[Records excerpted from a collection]

- - - - -

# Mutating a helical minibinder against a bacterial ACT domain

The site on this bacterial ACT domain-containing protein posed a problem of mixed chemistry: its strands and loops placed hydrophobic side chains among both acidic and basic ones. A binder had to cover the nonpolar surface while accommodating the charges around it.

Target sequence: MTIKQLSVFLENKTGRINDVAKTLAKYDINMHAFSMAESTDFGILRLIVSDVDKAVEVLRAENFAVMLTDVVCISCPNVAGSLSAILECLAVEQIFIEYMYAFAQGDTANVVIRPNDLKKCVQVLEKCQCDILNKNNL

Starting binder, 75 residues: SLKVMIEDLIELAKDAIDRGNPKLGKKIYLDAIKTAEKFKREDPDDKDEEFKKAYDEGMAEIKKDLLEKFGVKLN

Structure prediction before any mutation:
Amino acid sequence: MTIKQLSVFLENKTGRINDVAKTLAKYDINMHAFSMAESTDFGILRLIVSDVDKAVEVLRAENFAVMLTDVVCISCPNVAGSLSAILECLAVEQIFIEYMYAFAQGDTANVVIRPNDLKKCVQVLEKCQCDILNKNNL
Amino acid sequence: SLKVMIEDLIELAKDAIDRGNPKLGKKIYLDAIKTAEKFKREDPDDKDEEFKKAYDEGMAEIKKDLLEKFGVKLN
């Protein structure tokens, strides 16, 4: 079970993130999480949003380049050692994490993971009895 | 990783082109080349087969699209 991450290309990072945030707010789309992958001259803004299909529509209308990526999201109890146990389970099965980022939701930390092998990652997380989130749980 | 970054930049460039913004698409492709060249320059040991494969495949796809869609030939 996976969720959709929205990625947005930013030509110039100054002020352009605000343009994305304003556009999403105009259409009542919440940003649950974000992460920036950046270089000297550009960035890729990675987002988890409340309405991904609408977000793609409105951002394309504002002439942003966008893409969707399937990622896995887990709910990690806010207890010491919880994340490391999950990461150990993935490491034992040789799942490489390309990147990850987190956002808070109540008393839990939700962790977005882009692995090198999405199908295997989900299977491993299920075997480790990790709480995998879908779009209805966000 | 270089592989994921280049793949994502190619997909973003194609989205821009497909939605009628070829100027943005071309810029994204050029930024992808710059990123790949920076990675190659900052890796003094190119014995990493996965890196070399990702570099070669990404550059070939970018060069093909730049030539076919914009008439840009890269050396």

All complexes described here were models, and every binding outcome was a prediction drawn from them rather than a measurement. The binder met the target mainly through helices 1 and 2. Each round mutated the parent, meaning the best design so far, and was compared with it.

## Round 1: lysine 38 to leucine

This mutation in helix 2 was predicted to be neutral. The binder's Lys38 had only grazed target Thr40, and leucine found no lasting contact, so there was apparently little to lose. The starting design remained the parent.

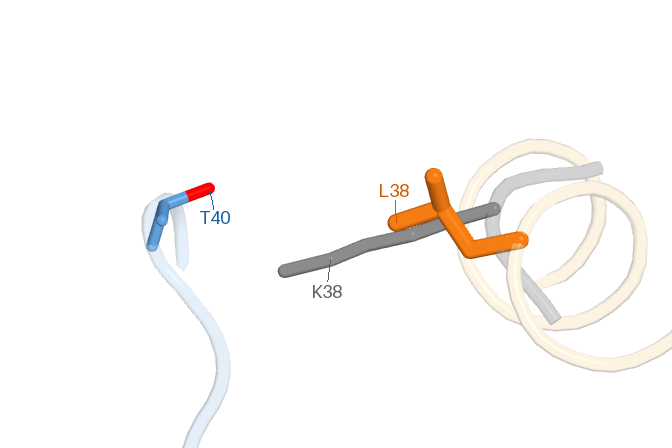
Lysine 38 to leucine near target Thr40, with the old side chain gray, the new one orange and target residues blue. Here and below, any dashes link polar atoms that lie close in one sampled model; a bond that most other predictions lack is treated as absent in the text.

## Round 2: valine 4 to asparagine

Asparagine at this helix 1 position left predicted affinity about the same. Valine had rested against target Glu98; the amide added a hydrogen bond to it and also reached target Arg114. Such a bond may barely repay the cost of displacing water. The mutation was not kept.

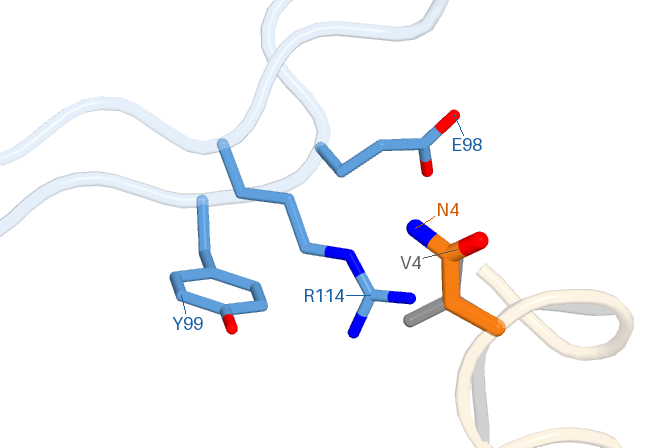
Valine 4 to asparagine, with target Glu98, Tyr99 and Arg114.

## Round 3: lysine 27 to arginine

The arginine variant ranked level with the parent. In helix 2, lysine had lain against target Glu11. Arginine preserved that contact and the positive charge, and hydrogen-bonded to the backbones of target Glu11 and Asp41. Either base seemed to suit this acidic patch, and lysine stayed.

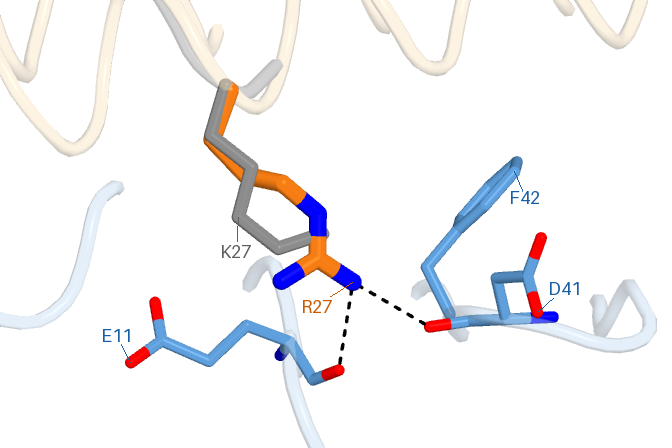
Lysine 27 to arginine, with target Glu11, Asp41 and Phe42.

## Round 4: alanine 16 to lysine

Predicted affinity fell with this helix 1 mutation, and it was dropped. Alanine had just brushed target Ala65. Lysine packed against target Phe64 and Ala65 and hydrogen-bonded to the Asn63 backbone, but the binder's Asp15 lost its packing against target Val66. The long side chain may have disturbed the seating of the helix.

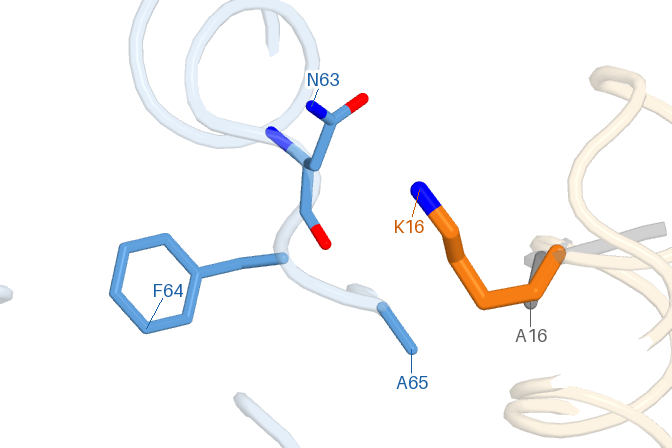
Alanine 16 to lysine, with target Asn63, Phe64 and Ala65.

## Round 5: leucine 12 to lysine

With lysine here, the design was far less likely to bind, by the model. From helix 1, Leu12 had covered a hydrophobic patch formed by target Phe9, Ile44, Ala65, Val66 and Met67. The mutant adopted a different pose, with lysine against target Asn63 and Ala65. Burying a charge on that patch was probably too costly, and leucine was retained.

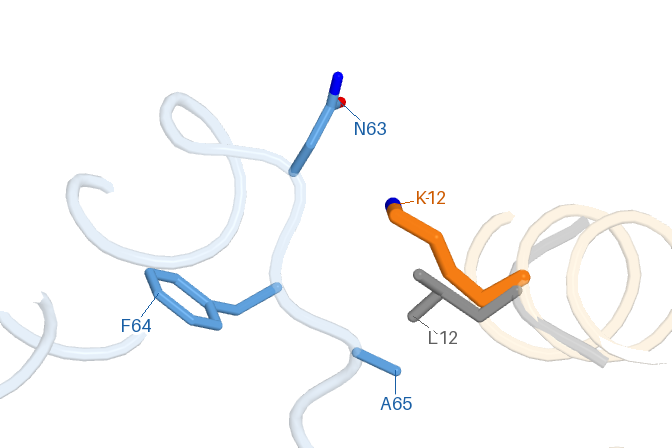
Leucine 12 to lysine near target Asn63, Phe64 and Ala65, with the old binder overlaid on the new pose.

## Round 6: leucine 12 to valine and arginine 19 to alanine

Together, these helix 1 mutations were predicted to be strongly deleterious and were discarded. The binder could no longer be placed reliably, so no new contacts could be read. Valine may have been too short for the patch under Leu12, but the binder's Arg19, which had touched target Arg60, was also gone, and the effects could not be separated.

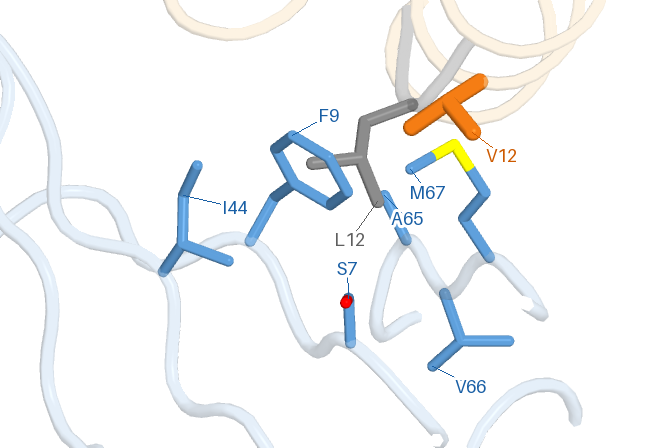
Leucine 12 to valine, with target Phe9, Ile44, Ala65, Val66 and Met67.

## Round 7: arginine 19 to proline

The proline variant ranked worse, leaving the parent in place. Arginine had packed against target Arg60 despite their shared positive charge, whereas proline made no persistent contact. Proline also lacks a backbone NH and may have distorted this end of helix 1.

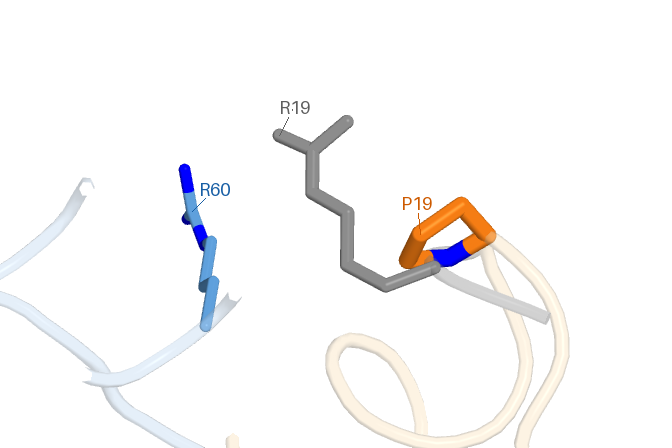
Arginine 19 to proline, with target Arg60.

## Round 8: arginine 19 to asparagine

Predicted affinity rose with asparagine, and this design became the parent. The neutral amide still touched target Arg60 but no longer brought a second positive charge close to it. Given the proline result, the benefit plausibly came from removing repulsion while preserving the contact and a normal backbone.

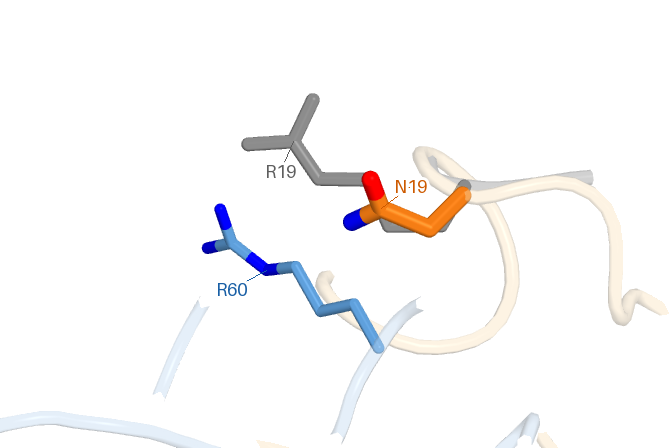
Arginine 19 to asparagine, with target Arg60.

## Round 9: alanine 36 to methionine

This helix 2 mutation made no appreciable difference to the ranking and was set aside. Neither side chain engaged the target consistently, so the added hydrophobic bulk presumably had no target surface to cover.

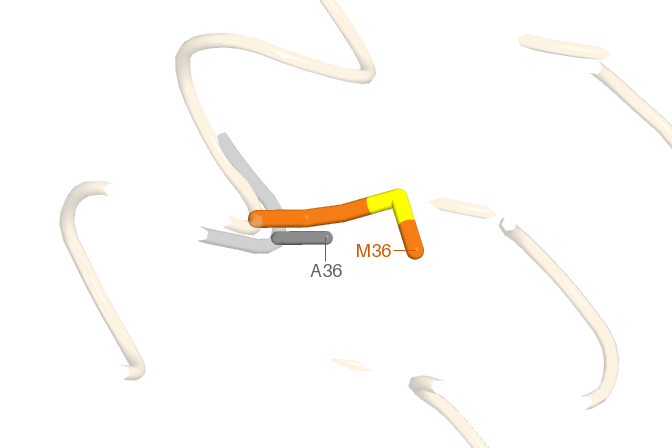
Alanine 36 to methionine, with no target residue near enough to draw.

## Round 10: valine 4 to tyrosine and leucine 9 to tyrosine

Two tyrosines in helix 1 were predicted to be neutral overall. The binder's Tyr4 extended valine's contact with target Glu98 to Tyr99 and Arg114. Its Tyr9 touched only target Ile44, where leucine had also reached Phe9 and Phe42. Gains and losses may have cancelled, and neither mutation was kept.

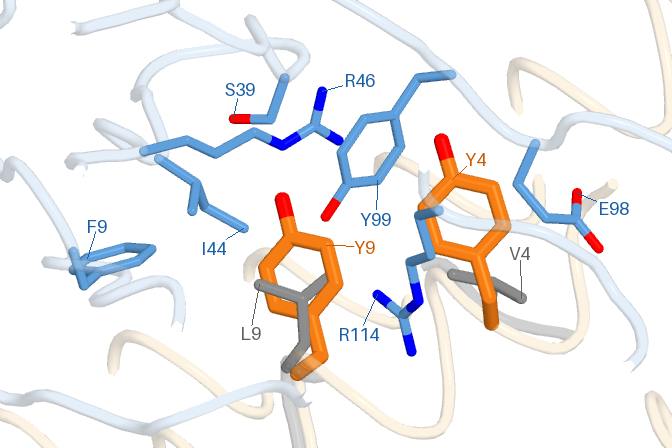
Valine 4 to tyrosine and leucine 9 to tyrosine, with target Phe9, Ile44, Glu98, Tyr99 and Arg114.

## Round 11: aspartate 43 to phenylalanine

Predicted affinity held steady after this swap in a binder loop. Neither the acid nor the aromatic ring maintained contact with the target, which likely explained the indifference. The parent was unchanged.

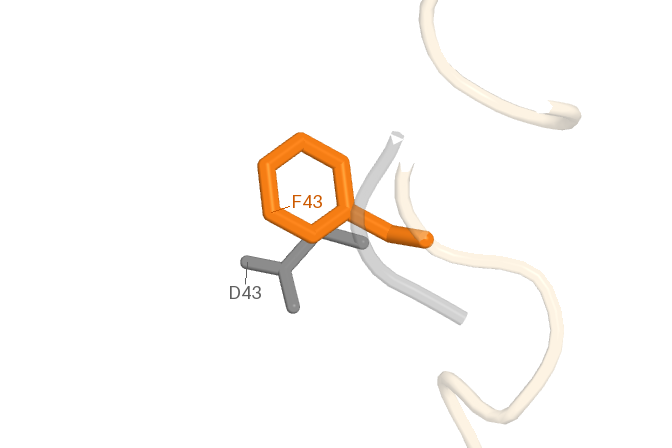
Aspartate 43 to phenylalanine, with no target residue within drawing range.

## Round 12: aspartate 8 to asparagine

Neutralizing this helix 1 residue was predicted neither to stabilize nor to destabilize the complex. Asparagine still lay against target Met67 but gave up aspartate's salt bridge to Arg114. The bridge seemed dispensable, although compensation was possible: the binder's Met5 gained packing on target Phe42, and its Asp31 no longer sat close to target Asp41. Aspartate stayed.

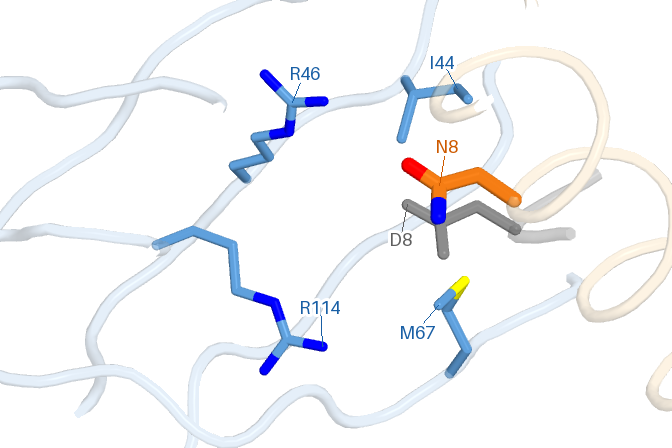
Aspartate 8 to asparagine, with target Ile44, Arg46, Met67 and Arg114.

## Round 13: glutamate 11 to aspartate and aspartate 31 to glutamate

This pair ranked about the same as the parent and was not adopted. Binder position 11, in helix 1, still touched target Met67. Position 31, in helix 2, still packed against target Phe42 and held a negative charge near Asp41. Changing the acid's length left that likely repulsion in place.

- - - - -

_WHAT TO PRODUCE:_ Repeat the data above exactly; images are not part of the copy.

_SOLUTION FOR THIS PROBLEM:_
# Mutating a helical minibinder against a bacterial ACT domain

The site on this bacterial ACT domain-containing protein posed a problem of mixed chemistry: its strands and loops placed hydrophobic side chains among both acidic and basic ones. A binder had to cover the nonpolar surface while accommodating the charges around it.

Target sequence: MTIKQLSVFLENKTGRINDVAKTLAKYDINMHAFSMAESTDFGILRLIVSDVDKAVEVLRAENFAVMLTDVVCISCPNVAGSLSAILECLAVEQIFIEYMYAFAQGDTANVVIRPNDLKKCVQVLEKCQCDILNKNNL

Starting binder, 75 residues: SLKVMIEDLIELAKDAIDRGNPKLGKKIYLDAIKTAEKFKREDPDDKDEEFKKAYDEGMAEIKKDLLEKFGVKLN

Structure prediction before any mutation:
Amino acid sequence: MTIKQLSVFLENKTGRINDVAKTLAKYDINMHAFSMAESTDFGILRLIVSDVDKAVEVLRAENFAVMLTDVVCISCPNVAGSLSAILECLAVEQIFIEYMYAFAQGDTANVVIRPNDLKKCVQVLEKCQCDILNKNNL
Amino acid sequence: SLKVMIEDLIELAKDAIDRGNPKLGKKIYLDAIKTAEKFKREDPDDKDEEFKKAYDEGMAEIKKDLLEKFGVKLN
């Protein structure tokens, strides 16, 4: 079970993130999480949003380049050692994490993971009895 | 990783082109080349087969699209 991450290309990072945030707010789309992958001259803004299909529509209308990526999201109890146990389970099965980022939701930390092998990652997380989130749980 | 970054930049460039913004698409492709060249320059040991494969495949796809869609030939 996976969720959709929205990625947005930013030509110039100054002020352009605000343009994305304003556009999403105009259409009542919440940003649950974000992460920036950046270089000297550009960035890729990675987002988890409340309405991904609408977000793609409105951002394309504002002439942003966008893409969707399937990622896995887990709910990690806010207890010491919880994340490391999950990461150990993935490491034992040789799942490489390309990147990850987190956002808070109540008393839990939700962790977005882009692995090198999405199908295997989900299977491993299920075997480790990790709480995998879908779009209805966000 | 270089592989994921280049793949994502190619997909973003194609989205821009497909939605009628070829100027943005071309810029994204050029930024992808710059990123790949920076990675190659900052890796003094190119014995990493996965890196070399990702570099070669990404550059070939970018060069093909730049030539076919914009008439840009890269050396």

All complexes described here were models, and every binding outcome was a prediction drawn from them rather than a measurement. The binder met the target mainly through helices 1 and 2. Each round mutated the parent, meaning the best design so far, and was compared with it.

## Round 1: lysine 38 to leucine

This mutation in helix 2 was predicted to be neutral. The binder's Lys38 had only grazed target Thr40, and leucine found no lasting contact, so there was apparently little to lose. The starting design remained the parent.

Lysine 38 to leucine near target Thr40, with the old side chain gray, the new one orange and target residues blue. Here and below, any dashes link polar atoms that lie close in one sampled model; a bond that most other predictions lack is treated as absent in the text.

## Round 2: valine 4 to asparagine

Asparagine at this helix 1 position left predicted affinity about the same. Valine had rested against target Glu98; the amide added a hydrogen bond to it and also reached target Arg114. Such a bond may barely repay the cost of displacing water. The mutation was not kept.

Valine 4 to asparagine, with target Glu98, Tyr99 and Arg114.

## Round 3: lysine 27 to arginine

The arginine variant ranked level with the parent. In helix 2, lysine had lain against target Glu11. Arginine preserved that contact and the positive charge, and hydrogen-bonded to the backbones of target Glu11 and Asp41. Either base seemed to suit this acidic patch, and lysine stayed.

Lysine 27 to arginine, with target Glu11, Asp41 and Phe42.

## Round 4: alanine 16 to lysine

Predicted affinity fell with this helix 1 mutation, and it was dropped. Alanine had just brushed target Ala65. Lysine packed against target Phe64 and Ala65 and hydrogen-bonded to the Asn63 backbone, but the binder's Asp15 lost its packing against target Val66. The long side chain may have disturbed the seating of the helix.

Alanine 16 to lysine, with target Asn63, Phe64 and Ala65.

## Round 5: leucine 12 to lysine

With lysine here, the design was far less likely to bind, by the model. From helix 1, Leu12 had covered a hydrophobic patch formed by target Phe9, Ile44, Ala65, Val66 and Met67. The mutant adopted a different pose, with lysine against target Asn63 and Ala65. Burying a charge on that patch was probably too costly, and leucine was retained.

Leucine 12 to lysine near target Asn63, Phe64 and Ala65, with the old binder overlaid on the new pose.

## Round 6: leucine 12 to valine and arginine 19 to alanine

Together, these helix 1 mutations were predicted to be strongly deleterious and were discarded. The binder could no longer be placed reliably, so no new contacts could be read. Valine may have been too short for the patch under Leu12, but the binder's Arg19, which had touched target Arg60, was also gone, and the effects could not be separated.

Leucine 12 to valine, with target Phe9, Ile44, Ala65, Val66 and Met67.

## Round 7: arginine 19 to proline

The proline variant ranked worse, leaving the parent in place. Arginine had packed against target Arg60 despite their shared positive charge, whereas proline made no persistent contact. Proline also lacks a backbone NH and may have distorted this end of helix 1.

Arginine 19 to proline, with target Arg60.

## Round 8: arginine 19 to asparagine

Predicted affinity rose with asparagine, and this design became the parent. The neutral amide still touched target Arg60 but no longer brought a second positive charge close to it. Given the proline result, the benefit plausibly came from removing repulsion while preserving the contact and a normal backbone.

Arginine 19 to asparagine, with target Arg60.

## Round 9: alanine 36 to methionine

This helix 2 mutation made no appreciable difference to the ranking and was set aside. Neither side chain engaged the target consistently, so the added hydrophobic bulk presumably had no target surface to cover.

Alanine 36 to methionine, with no target residue near enough to draw.

## Round 10: valine 4 to tyrosine and leucine 9 to tyrosine

Two tyrosines in helix 1 were predicted to be neutral overall. The binder's Tyr4 extended valine's contact with target Glu98 to Tyr99 and Arg114. Its Tyr9 touched only target Ile44, where leucine had also reached Phe9 and Phe42. Gains and losses may have cancelled, and neither mutation was kept.

Valine 4 to tyrosine and leucine 9 to tyrosine, with target Phe9, Ile44, Glu98, Tyr99 and Arg114.

## Round 11: aspartate 43 to phenylalanine

Predicted affinity held steady after this swap in a binder loop. Neither the acid nor the aromatic ring maintained contact with the target, which likely explained the indifference. The parent was unchanged.

Aspartate 43 to phenylalanine, with no target residue within drawing range.

## Round 12: aspartate 8 to asparagine

Neutralizing this helix 1 residue was predicted neither to stabilize nor to destabilize the complex. Asparagine still lay against target Met67 but gave up aspartate's salt bridge to Arg114. The bridge seemed dispensable, although compensation was possible: the binder's Met5 gained packing on target Phe42, and its Asp31 no longer sat close to target Asp41. Aspartate stayed.

Aspartate 8 to asparagine, with target Ile44, Arg46, Met67 and Arg114.

## Round 13: glutamate 11 to aspartate and aspartate 31 to glutamate

This pair ranked about the same as the parent and was not adopted. Binder position 11, in helix 1, still touched target Met67. Position 31, in helix 2, still packed against target Phe42 and held a negative charge near Asp41. Changing the acid's length left that likely repulsion in place.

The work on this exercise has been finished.